Ultra-QuickSort 线段树+数据离散化

In this problem, you have to analyze a particular sorting algorithm. The algorithm processes a sequence of n distinct integers by swapping two adjacent sequence elements until the sequence is sorted in ascending order. For the input sequence
9 1 0 5 4 ,

Ultra-QuickSort produces the output
0 1 4 5 9 .

Your task is to determine how many swap operations Ultra-QuickSort needs to perform in order to sort a given input sequence.
Input
The input contains several test cases. Every test case begins with a line that contains a single integer n < 500,000 – the length of the input sequence. Each of the the following n lines contains a single integer 0 ≤ a[i] ≤ 999,999,999, the i-th input sequence element. Input is terminated by a sequence of length n = 0. This sequence must not be processed.
Output
For every input sequence, your program prints a single line containing an integer number op, the minimum number of swap operations necessary to sort the given input sequence.
Sample Input
5
9
1
0
5
4
3
1
2
3
0
Sample Output
6
0

题目大体意思就是说给定一组数据，求把这组数据排列成有序数组的交换次数，除了可以用数据结构里面提到的归并排序，也可以用线段树，但是在用线段树的时候有一点一定要注意，就是数据必须要离散化，题目里给出了这样两个限制，输入的数据量小于500000，每个数据小于999999999，也就是说，如果不进行离散化，构建线段树的时候就需要999999999<<2个节点，远超出程序的内存限制，所以只能进行离散化，将节点数缩小到500000<<2的范围内，这样就可以使程序在合理范围内。

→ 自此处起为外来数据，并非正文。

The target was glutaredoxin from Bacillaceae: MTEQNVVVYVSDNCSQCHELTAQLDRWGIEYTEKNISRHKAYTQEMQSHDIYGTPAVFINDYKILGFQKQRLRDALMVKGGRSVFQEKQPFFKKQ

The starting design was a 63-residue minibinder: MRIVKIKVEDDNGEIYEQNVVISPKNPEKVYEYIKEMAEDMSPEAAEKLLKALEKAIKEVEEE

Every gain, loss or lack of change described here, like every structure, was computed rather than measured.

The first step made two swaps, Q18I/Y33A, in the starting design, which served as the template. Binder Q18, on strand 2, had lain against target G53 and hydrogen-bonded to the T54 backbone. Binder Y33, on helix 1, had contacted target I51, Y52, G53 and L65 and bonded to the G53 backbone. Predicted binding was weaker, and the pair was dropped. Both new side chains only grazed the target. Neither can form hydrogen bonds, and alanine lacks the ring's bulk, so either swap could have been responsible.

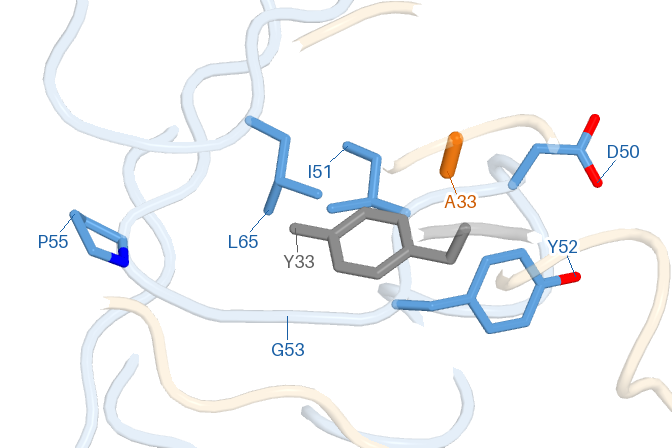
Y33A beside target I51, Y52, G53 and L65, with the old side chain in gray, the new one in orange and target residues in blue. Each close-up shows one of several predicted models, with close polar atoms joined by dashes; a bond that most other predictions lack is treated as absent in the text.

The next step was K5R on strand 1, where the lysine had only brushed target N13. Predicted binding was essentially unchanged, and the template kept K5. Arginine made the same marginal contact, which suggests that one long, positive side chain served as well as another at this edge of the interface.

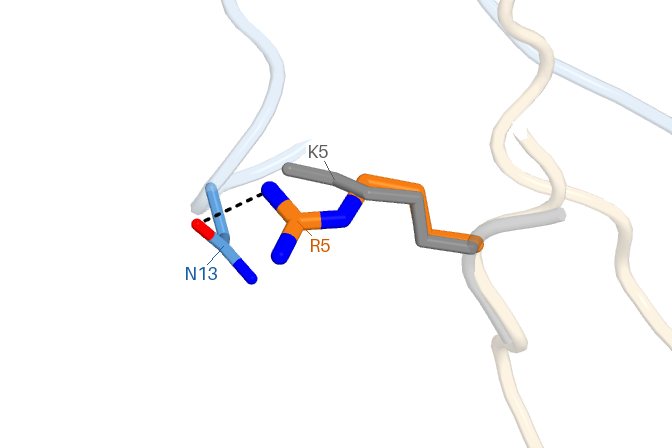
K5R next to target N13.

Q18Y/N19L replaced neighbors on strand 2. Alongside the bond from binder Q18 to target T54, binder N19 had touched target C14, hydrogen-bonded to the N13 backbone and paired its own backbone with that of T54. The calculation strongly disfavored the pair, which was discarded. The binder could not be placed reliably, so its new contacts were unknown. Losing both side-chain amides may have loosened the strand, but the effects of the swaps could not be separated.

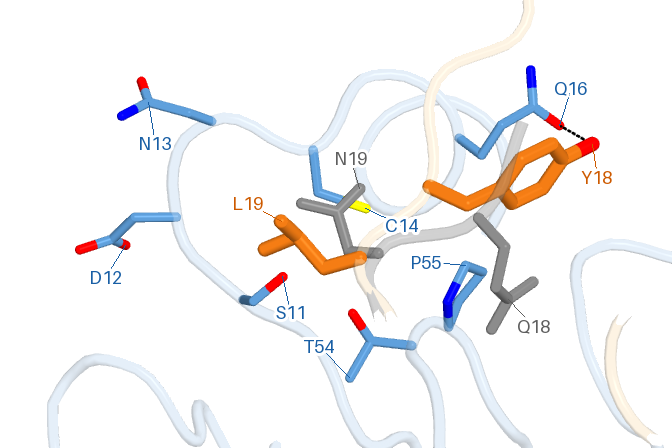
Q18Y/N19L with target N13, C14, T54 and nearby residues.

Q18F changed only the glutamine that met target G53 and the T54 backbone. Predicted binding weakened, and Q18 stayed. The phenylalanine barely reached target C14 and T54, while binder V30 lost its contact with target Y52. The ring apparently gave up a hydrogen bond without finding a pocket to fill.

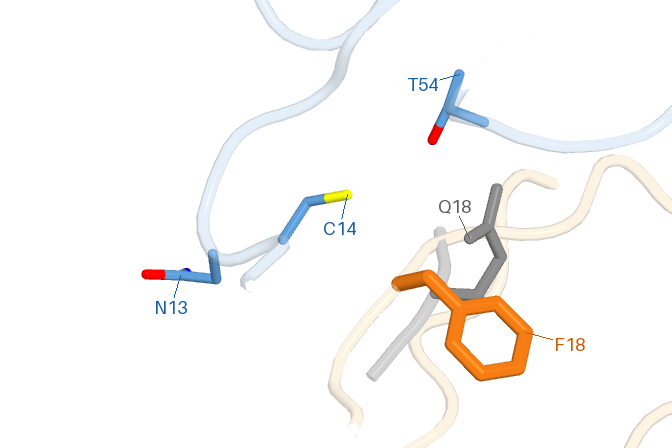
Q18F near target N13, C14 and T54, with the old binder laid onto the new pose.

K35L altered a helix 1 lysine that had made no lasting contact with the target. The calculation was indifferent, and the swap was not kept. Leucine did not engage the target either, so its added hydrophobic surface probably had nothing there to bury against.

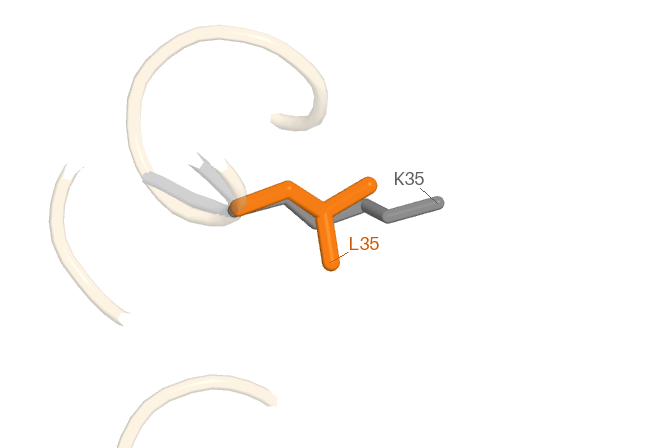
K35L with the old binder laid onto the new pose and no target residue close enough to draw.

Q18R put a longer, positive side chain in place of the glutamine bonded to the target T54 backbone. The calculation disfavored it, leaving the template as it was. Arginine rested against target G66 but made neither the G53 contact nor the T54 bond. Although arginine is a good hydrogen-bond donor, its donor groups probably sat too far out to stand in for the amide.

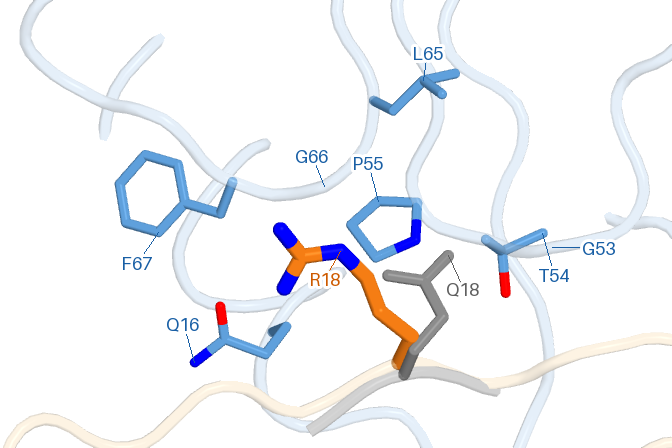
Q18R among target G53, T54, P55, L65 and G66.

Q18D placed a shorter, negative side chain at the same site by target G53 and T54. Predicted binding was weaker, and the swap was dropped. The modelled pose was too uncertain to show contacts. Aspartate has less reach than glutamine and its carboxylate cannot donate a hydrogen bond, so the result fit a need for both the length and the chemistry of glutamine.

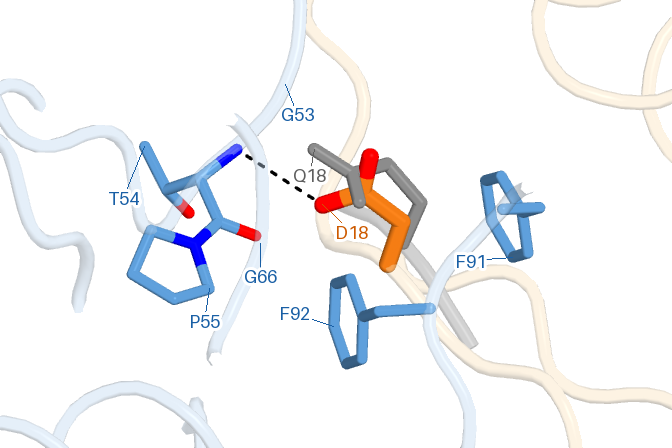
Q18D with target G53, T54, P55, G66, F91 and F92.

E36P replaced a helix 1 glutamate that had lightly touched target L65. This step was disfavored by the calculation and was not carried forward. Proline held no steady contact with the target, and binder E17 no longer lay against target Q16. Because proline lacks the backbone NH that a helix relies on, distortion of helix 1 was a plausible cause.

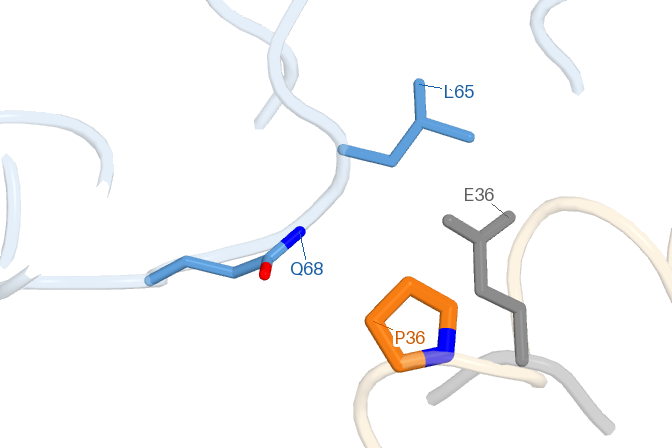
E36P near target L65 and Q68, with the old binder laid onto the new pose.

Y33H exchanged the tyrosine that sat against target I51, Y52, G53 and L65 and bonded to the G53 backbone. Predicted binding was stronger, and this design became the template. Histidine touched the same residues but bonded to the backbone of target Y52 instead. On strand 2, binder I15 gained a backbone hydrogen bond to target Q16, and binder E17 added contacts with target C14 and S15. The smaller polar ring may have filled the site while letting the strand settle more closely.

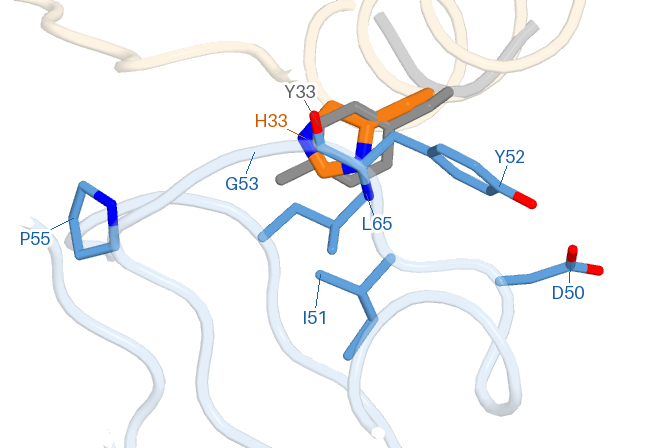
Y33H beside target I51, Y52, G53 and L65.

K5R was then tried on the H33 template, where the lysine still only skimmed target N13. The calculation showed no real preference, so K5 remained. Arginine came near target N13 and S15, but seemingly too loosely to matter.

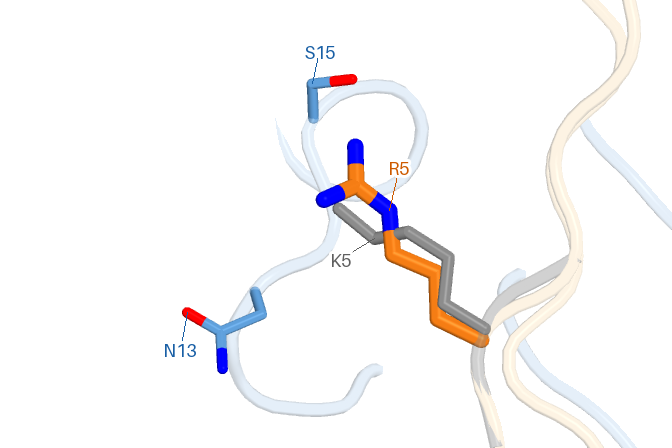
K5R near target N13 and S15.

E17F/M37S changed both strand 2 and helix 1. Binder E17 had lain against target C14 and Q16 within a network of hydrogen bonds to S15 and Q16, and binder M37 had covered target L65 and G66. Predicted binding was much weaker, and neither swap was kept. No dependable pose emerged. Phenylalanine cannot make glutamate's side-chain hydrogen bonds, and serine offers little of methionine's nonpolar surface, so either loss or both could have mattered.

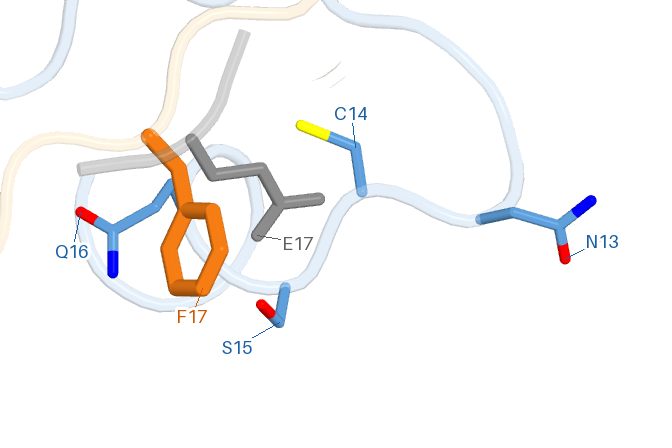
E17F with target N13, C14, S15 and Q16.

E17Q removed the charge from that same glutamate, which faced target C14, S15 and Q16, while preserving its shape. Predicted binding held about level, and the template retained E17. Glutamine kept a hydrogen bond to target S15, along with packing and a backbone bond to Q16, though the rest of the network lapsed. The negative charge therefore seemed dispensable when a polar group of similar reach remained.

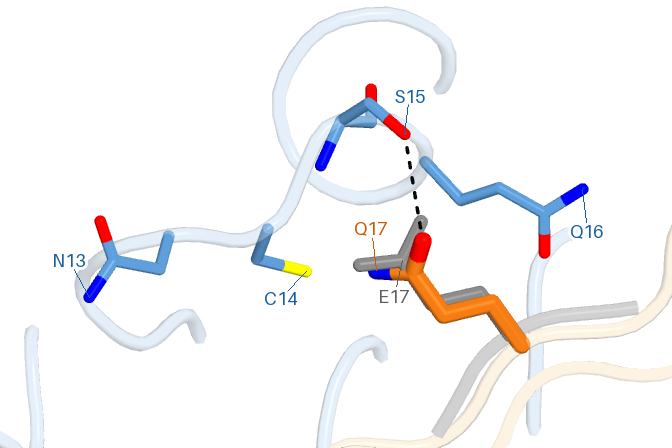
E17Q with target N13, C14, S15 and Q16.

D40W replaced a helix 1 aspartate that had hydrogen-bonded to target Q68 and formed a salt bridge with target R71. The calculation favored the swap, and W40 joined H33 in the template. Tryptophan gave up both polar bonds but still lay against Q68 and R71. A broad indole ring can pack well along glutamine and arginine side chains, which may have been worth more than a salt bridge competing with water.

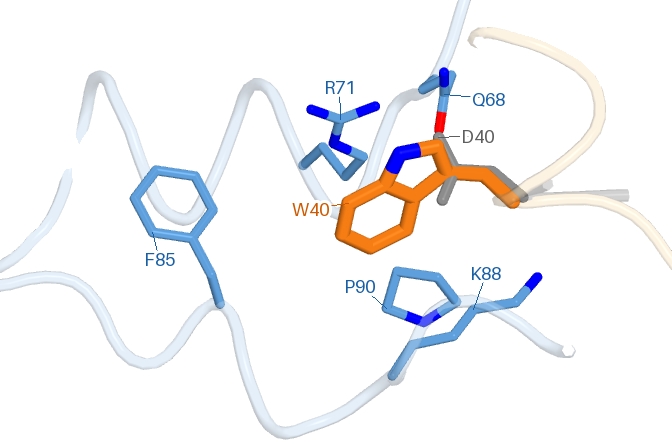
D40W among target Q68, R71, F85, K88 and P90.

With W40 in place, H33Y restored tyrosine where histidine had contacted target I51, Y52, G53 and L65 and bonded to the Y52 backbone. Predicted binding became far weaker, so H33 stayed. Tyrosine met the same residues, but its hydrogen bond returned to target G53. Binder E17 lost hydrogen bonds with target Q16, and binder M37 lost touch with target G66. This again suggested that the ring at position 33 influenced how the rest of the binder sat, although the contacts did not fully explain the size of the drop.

离散化大体过程：先将数据和编号存在一个结构体数组中，对这个数组进行sort排序，排序后把名次对应存在另外一个数组里，这样就能够实现将过长数据转化为离散数据的过程，在线段树查询的时候直接使用名次来代替原始数据。

AC代码

#include<iostream>
#include<stdio.h>
#include<algorithm>
#include<memory.h>
using namespace std;
struct Node {
	int l,r,num;
};
struct Num{
	int id,num;
};
struct Num N[500005];
struct Node node[500005<<2];
int b[500005];
void build(int x,int y,int m)
{
	node[m].l=x;
	node[m].r=y;
	node[m].num=0;
	if(x==y) return;
	int mid=(x+y)/2;
	build(x,mid,m<<1);
	build(mid+1,y,m<<1|1);
	node[m].num=node[m<<1].num+node[m<<1|1].num;
}
void update(int tar,int m)
{
	if(node[m].l==tar&&node[m].r==tar) 
	{
		node[m].num++;
		return;
	}
	int mid=(node[m].l+node[m].r)/2;
	if(tar<=mid) update(tar,m<<1);
	else update(tar,m<<1|1);
	node[m].num=node[m<<1].num+node[m<<1|1].num;
}
int query(int x,int y,int m)
{
	if(node[m].l==x&&node[m].r==y)
		return node[m].num;
	int mid=(node[m].l+node[m].r)/2;
	if(y<=mid) 
		return query(x,y,m<<1);
	else if(x>mid) 
		return query(x,y,m<<1|1);
	else 
		return query(x,mid,m<<1)+query(mid+1,y,m<<1|1); 
}
bool cmp(struct Num x,struct Num y)
{
	return x.num<y.num;
}
int main()
{
	int n;
	while(scanf("%d",&n)&&n)
	{
		build(0,n+1,1);
		memset(b,0,sizeof(b));
		long long int ans=0;
		for(int i=0;i<n;i++)
		{
			cin>>N[i].num;
			N[i].id=i;
		}
		sort(N,N+n,cmp);
		for(int i=0;i<n;i++)
			b[N[i].id]=i+1;
		for(int i=0;i<n;i++)
		{
			ans+=query(b[i]+1,n+1,1);
			update(b[i],1);
		}
		cout<<ans<<endl;	
	}
	return 0;
}